Тот стремглав нырнул в люк, извлек из бронированного чрева сверкающую саблю — настоящий турецкий кавалерийский клинок. Когда ротный схватил оружие, офицеры отшатнулись — «килидж» со свистом очертил круг над головой Темиргалиева. Старший лейтенант на всякий случай поспешно перевернул спаренный магазин автомата — «медвежатник» против «килиджа» явно не тянул.
Однако сабля предназначалась не для того, чтобы продолжить поединок. Приблизившись к пленному Мирзо, о котором в пылу потасовки все забыли, Темиргалиев сделал короткий замах и стремительным движением от плеча разрубил пленного пополам… Хрип мгновенно умершего «духа» и сдавленный вскрик одного из бойцов — вот и все, расслышанное окружающими.
Удар был нанесен совершенно профессионально. Рассечь одним движением человека на две полярно одинаковые половинки, от маковки до яиц, — на это способен только опытный кавалерист или… или палач, в котором не оставалось ничего человеческого.
Хантер обернулся — на лицах свидетелей гадкой сцены не было удивления. Надо полагать, Темиргалиев уже не раз позволял себе в их присутствии такие «демонстрации». Однако никто не выразил и одобрения.
— Заводи! — скомандовал капитан механику-водителю, вытирая клинок о труп. — Едем на «Грозный»… А ты, — обратился к заместителю, усаживаясь на броню, — готовься. В ближайшее время сменишь меня на «точке». Я сюда переберусь, а ты — на «Грозный»! Посмотрим, что ты там настроишь, строитель, мать твою!..

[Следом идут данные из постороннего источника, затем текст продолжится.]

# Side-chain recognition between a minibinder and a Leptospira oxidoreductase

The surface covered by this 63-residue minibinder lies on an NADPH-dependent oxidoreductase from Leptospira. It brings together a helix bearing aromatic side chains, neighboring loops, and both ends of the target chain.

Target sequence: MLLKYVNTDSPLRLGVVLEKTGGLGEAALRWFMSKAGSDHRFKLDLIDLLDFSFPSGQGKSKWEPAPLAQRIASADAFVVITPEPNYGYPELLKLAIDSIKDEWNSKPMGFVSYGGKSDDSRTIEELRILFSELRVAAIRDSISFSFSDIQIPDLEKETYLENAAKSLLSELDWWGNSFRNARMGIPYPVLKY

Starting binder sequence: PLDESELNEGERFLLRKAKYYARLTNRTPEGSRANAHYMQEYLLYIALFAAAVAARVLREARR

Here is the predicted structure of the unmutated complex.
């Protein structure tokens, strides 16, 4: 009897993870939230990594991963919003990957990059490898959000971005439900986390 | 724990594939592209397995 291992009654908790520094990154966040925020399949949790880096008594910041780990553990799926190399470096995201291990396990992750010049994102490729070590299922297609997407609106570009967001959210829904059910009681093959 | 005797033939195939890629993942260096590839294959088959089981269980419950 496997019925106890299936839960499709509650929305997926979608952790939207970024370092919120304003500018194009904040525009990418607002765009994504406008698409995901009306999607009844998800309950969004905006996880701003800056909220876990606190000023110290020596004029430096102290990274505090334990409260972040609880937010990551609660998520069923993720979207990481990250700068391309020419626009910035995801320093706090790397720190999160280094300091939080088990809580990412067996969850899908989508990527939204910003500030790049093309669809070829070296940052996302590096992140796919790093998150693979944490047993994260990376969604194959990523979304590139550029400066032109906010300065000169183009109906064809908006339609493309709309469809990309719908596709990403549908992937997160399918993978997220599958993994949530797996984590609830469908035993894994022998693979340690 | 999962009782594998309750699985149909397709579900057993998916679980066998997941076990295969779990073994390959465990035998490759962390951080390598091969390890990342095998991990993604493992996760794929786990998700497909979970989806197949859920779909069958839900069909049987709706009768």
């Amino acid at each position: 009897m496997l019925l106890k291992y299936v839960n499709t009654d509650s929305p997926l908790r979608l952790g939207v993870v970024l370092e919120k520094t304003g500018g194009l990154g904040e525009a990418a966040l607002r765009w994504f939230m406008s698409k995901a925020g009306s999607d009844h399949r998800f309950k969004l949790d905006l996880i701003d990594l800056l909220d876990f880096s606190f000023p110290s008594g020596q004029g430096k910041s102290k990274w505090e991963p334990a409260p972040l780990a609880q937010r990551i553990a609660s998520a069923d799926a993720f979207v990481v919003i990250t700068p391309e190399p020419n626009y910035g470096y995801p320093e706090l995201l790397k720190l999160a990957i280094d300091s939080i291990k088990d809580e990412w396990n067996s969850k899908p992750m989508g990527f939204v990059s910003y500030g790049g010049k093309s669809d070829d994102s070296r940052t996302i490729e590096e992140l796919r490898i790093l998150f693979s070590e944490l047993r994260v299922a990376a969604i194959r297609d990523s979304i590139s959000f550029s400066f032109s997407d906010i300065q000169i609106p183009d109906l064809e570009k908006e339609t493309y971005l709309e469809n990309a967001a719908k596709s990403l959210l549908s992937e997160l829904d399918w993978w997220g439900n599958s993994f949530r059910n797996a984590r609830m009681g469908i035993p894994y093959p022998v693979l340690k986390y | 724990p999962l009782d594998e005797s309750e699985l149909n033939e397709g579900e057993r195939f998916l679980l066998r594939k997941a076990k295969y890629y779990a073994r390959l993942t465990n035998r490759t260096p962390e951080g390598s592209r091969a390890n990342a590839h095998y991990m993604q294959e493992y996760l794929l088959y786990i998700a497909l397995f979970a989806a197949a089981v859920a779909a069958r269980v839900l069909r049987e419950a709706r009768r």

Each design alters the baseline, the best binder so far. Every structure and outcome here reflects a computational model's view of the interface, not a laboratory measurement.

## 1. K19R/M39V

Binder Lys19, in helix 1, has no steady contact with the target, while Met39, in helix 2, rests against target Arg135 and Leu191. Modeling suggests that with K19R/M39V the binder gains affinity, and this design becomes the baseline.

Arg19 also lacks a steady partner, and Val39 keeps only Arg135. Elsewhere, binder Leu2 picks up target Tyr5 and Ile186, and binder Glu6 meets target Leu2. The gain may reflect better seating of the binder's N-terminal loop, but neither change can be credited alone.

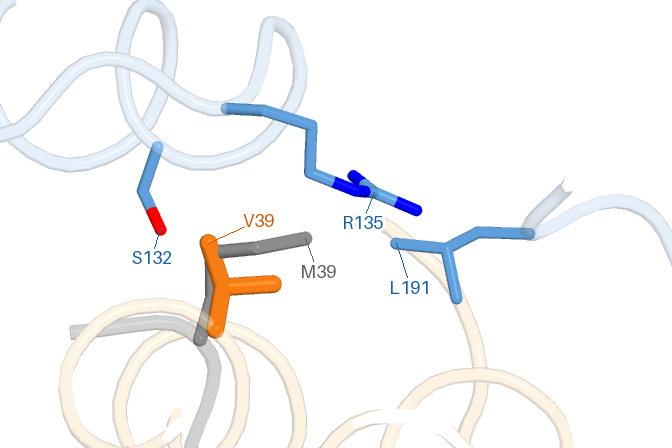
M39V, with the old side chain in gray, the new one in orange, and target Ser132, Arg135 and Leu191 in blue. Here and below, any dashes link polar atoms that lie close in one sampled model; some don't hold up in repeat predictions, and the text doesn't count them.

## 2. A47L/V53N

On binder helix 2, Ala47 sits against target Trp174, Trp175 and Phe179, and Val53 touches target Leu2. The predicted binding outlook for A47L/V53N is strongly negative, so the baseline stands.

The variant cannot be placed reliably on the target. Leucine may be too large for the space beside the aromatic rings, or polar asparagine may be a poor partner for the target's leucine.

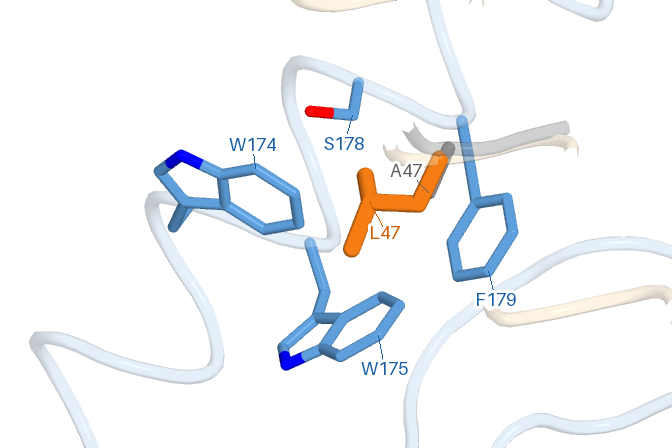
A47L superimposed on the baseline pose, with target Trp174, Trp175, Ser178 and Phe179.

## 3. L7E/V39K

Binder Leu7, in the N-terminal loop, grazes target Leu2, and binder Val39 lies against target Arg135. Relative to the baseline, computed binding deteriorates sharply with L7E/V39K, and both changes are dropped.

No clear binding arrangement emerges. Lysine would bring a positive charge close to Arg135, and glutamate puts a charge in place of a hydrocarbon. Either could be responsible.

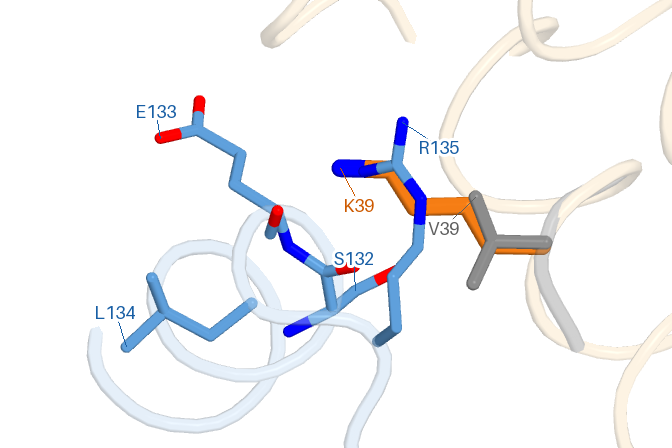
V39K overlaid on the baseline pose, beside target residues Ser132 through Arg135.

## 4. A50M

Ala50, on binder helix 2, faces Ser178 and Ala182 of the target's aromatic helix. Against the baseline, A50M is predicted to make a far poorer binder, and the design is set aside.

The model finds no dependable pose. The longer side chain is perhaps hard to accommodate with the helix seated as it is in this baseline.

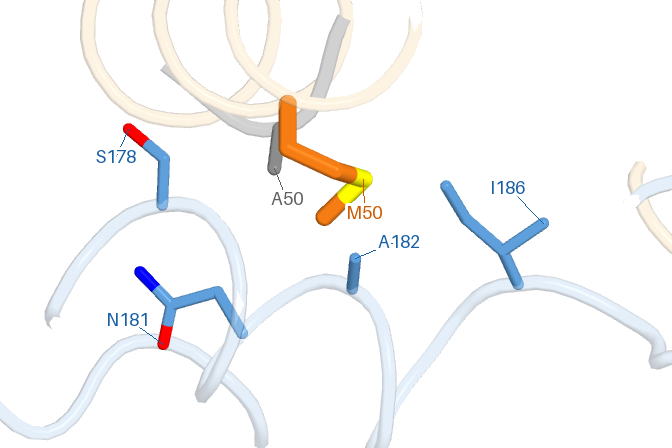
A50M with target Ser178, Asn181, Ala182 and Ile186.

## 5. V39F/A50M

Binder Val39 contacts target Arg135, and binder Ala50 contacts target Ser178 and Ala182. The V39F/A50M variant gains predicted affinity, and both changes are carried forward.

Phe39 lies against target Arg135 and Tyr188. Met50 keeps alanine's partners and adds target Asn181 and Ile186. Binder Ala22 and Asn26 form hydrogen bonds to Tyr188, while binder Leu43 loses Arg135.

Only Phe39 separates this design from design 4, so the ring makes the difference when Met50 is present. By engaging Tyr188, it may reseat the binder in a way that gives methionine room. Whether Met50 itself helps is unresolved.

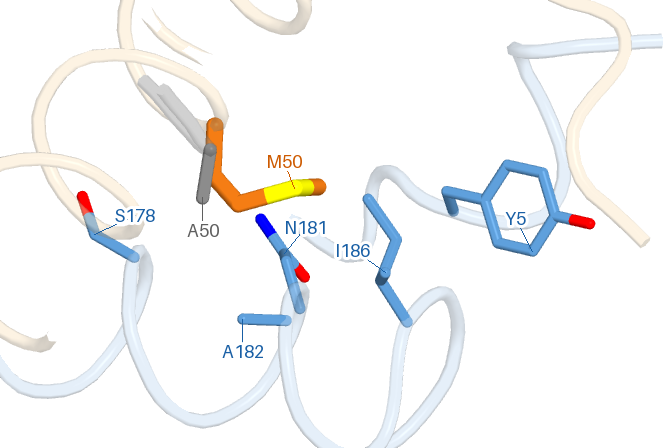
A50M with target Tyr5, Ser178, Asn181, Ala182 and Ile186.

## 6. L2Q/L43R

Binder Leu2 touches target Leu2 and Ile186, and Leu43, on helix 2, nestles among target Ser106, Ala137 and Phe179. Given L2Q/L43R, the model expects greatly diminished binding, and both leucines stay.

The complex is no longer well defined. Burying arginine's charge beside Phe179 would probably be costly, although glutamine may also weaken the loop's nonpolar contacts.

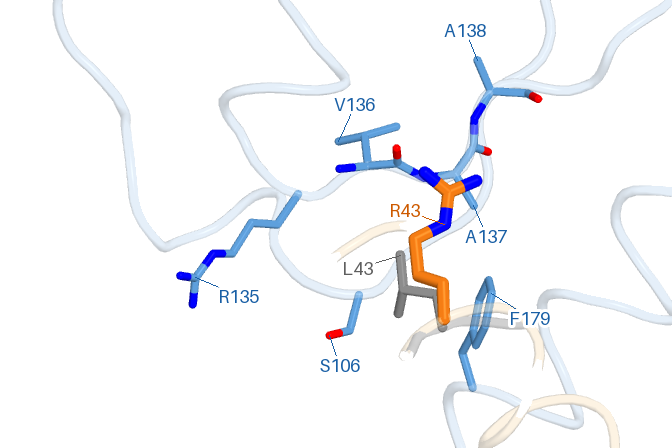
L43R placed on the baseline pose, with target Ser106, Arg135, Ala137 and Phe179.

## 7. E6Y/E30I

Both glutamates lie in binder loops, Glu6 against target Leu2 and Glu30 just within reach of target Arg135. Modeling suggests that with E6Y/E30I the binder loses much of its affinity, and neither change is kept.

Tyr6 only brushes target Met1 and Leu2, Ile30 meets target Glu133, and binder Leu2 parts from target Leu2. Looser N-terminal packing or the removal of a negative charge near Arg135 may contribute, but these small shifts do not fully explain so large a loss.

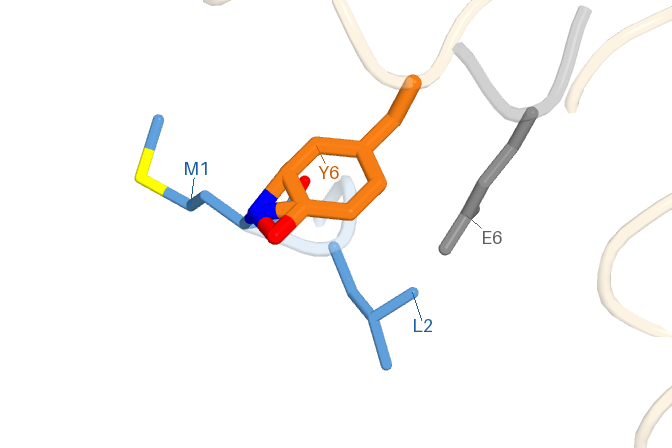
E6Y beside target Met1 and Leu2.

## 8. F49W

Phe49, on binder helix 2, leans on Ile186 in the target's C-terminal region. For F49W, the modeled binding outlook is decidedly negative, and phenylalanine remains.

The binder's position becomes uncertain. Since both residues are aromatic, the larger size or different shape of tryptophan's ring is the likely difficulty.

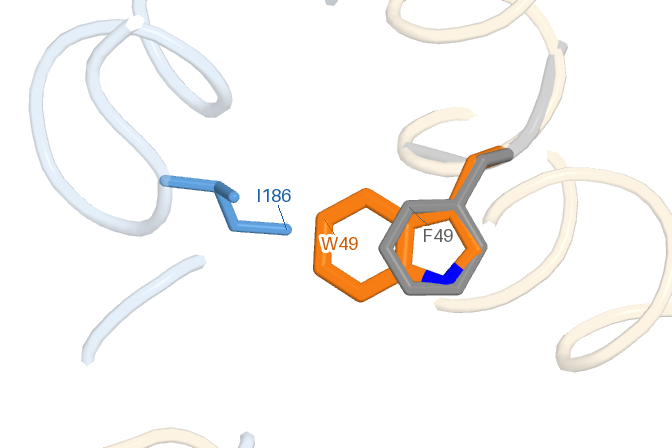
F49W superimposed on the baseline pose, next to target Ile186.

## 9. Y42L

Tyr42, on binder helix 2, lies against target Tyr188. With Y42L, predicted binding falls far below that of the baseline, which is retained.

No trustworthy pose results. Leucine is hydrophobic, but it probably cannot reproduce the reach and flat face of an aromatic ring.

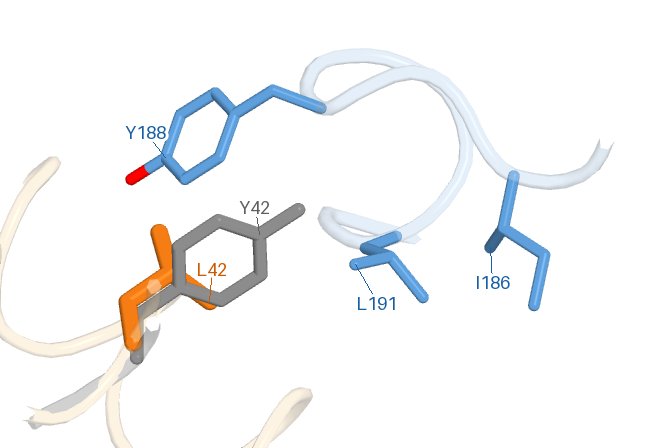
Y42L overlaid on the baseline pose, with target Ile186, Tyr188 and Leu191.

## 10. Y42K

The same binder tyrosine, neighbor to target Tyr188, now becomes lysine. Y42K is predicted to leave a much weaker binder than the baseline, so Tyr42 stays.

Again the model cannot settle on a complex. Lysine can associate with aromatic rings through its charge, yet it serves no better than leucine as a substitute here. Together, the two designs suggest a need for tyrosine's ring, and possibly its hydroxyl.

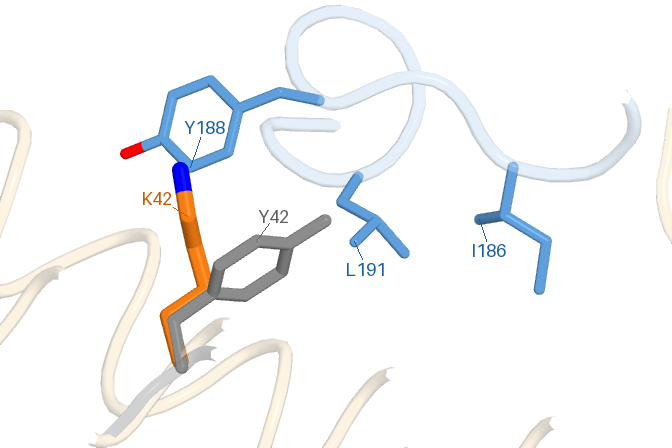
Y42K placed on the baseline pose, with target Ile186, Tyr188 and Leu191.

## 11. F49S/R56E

Оба бэтээра взревели и покатили в ночь, прорезая глухую тьму вспышками фар.
— Ну ты даешь, Александр Николаевич! — приблизился старший лейтенант Старов, ротный авторитет. — Вообще-то, давно пора его на место поставить! — Он сплюнул вслед удаляющейся паре боевых машин. — Хотя, — взводный понизил голос и придвинулся к Сашкиному уху, — у меня такое впечатление, что с нашим Рустамчиком что-то произошло. Раньше он никогда не поднимал руку ни на офицеров, ни на прапорщиков. Орать, оскорблять — это да, бывало. Не то допился до «белки», не то пора уже ему на замену. Он ведь в Афгане уже больше двух лет…
— Не знаю я, в чем тут дело, — отрубил Хантер, — зато другое знаю точно. Хватит нам тут сидеть, как жабы на болоте. Пора с этим кончать, как и с «договорняками» темиргалиевскими. Начинаем воевать, засиделись!